> Exercise requirements
Look through the entries for the string "computed" and copy every line where it shows up.
____
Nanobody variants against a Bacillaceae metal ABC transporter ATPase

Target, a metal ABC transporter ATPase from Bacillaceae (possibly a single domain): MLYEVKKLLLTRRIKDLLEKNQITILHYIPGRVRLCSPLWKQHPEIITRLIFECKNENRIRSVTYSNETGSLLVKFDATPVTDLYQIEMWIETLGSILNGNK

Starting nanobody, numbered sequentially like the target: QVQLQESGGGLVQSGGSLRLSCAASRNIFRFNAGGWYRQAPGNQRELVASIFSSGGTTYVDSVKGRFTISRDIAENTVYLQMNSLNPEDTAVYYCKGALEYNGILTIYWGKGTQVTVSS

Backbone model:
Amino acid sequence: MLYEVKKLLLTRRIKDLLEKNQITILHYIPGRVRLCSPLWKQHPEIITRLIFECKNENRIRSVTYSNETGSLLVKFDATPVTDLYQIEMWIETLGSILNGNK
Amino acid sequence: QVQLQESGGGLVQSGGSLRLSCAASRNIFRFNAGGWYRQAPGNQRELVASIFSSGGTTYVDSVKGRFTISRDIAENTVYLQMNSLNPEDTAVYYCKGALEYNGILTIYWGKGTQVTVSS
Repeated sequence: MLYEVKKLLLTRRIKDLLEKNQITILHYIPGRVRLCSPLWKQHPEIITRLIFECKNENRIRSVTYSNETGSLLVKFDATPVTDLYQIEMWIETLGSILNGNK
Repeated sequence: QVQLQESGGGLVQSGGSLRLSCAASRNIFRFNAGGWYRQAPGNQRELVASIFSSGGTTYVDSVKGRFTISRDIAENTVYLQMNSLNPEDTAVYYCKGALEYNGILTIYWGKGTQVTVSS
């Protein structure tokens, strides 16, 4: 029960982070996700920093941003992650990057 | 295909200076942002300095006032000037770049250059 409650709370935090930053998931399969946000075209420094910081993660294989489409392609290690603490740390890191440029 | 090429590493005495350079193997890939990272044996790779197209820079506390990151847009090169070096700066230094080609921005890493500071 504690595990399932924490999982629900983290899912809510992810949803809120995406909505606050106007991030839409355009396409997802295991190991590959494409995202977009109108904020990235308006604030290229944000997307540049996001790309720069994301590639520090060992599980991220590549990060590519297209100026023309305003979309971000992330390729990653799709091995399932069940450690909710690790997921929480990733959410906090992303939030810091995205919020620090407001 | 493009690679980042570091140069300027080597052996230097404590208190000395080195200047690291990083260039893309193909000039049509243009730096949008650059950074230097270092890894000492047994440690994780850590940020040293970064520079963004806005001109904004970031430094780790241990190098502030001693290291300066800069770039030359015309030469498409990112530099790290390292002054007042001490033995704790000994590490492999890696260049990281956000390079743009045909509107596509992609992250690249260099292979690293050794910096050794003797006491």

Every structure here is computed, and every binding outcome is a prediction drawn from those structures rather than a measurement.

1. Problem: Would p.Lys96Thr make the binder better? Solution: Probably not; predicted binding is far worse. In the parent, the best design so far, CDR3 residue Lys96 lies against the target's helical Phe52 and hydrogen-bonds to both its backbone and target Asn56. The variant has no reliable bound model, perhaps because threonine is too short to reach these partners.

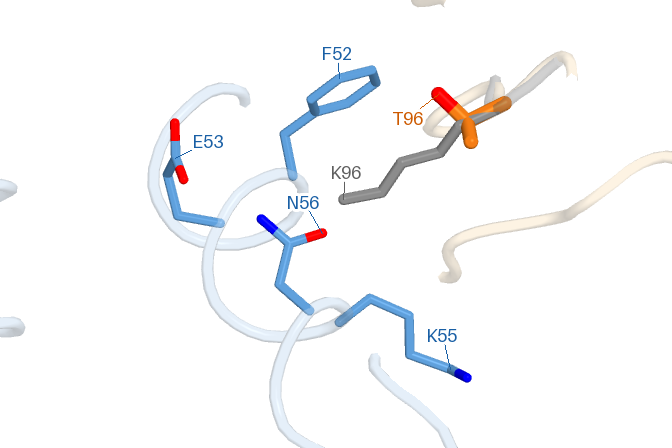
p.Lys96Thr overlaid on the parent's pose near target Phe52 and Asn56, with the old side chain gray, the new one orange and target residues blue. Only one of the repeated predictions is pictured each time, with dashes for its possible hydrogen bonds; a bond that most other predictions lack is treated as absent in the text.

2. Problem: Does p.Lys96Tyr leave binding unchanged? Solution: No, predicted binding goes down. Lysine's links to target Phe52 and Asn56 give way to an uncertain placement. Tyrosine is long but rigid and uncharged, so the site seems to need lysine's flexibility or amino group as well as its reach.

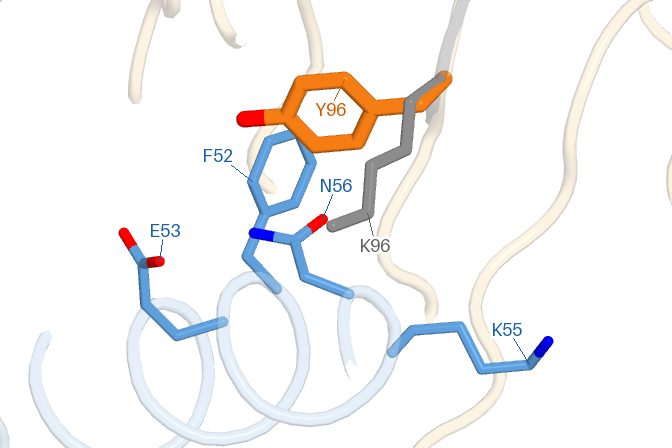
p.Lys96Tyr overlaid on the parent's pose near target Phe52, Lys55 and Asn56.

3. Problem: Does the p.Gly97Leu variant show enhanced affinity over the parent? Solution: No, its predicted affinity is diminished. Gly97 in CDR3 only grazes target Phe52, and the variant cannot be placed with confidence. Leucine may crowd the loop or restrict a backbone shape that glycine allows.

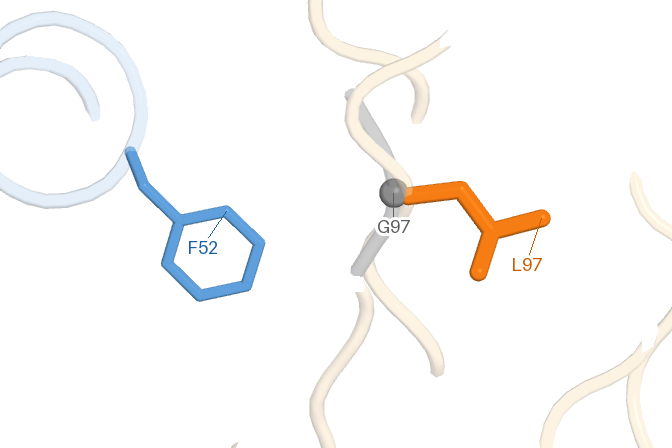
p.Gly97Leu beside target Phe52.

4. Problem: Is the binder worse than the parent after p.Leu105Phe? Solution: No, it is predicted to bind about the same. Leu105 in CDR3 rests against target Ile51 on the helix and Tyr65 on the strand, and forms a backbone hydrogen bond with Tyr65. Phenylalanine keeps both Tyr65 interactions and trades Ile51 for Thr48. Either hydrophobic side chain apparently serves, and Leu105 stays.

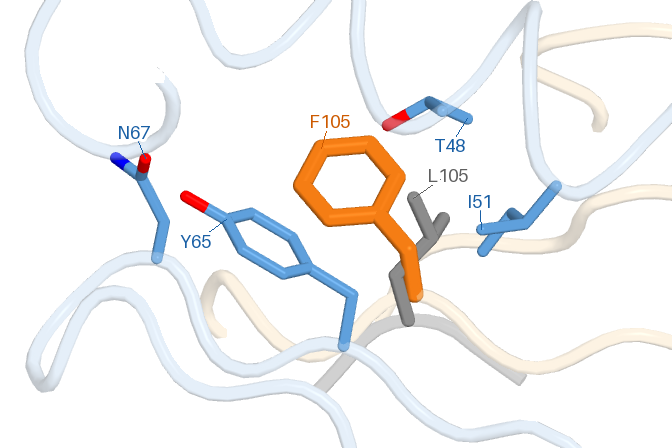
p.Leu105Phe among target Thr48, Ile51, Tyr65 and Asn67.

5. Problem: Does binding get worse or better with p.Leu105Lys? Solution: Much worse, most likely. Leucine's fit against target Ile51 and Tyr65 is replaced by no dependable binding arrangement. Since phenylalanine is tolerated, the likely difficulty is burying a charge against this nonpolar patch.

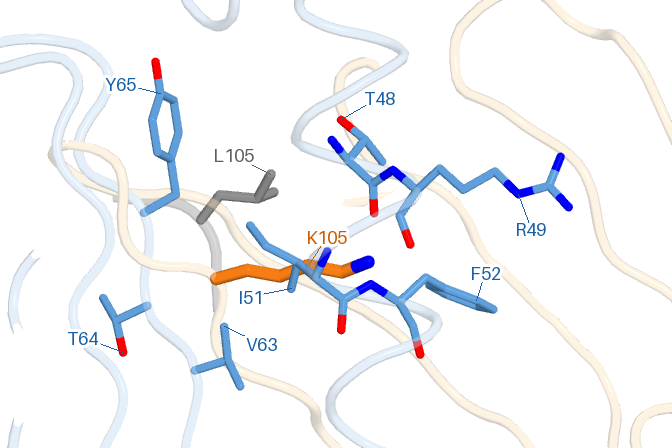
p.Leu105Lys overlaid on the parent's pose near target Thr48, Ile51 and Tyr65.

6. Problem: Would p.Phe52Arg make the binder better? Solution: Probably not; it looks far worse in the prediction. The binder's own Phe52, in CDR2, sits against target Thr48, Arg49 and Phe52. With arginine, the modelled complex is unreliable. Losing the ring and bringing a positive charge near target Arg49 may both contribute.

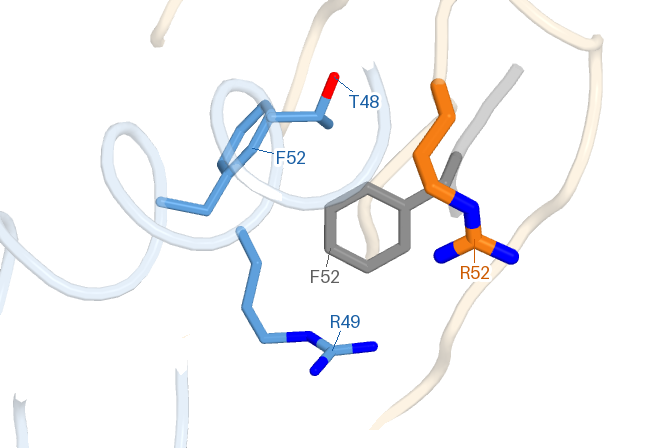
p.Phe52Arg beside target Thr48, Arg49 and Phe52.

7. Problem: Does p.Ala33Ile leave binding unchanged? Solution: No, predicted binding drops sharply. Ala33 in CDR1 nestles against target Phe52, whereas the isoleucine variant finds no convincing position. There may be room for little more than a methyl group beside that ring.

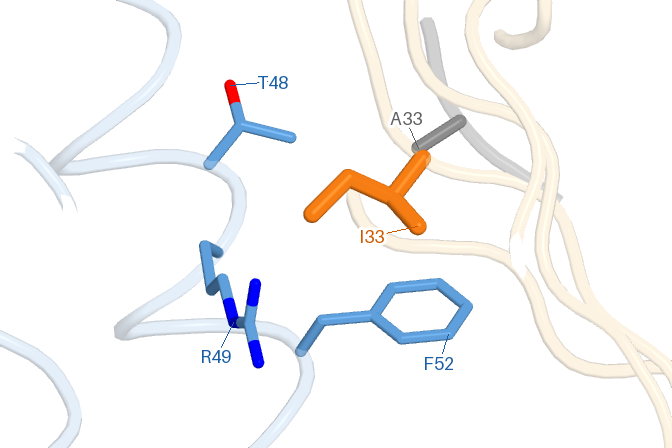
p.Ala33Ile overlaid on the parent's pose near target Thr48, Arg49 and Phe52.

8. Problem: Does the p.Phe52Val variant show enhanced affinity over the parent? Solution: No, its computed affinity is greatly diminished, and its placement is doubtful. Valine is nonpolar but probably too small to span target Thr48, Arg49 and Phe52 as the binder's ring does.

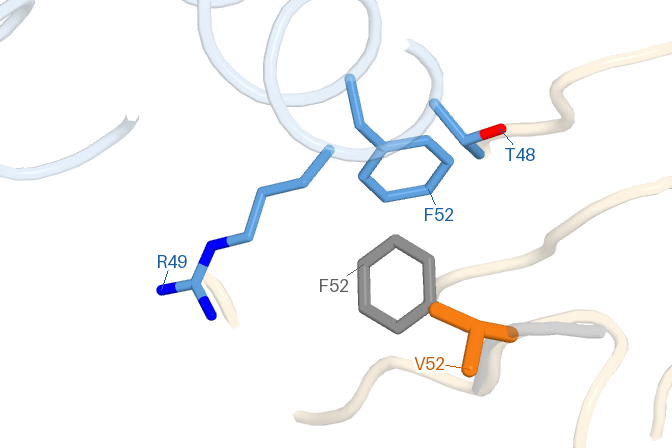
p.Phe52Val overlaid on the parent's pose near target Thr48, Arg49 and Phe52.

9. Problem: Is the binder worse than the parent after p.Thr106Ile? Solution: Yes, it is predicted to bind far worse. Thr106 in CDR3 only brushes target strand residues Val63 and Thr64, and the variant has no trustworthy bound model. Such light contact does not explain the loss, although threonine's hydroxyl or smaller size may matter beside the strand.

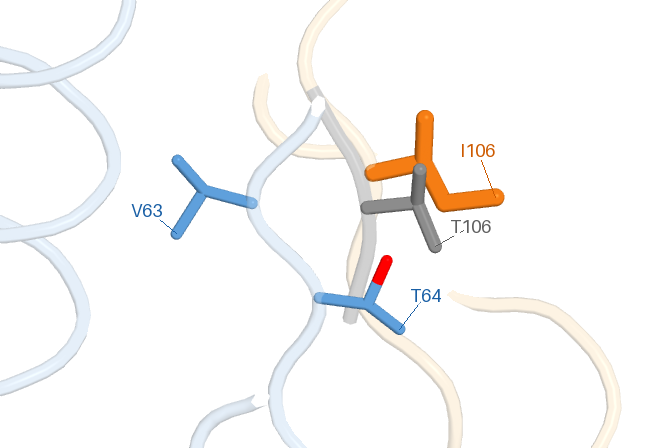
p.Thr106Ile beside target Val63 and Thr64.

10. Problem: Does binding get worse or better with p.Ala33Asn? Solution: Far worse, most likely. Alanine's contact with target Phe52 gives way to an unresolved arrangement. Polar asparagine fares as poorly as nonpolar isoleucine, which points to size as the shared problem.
____
> The answer
Every structure here is computed, and every binding outcome is a prediction drawn from those structures rather than a measurement.
8. Problem: Does the p.Phe52Val variant show enhanced affinity over the parent? Solution: No, its computed affinity is greatly diminished, and its placement is doubtful. Valine is nonpolar but probably too small to span target Thr48, Arg49 and Phe52 as the binder's ring does.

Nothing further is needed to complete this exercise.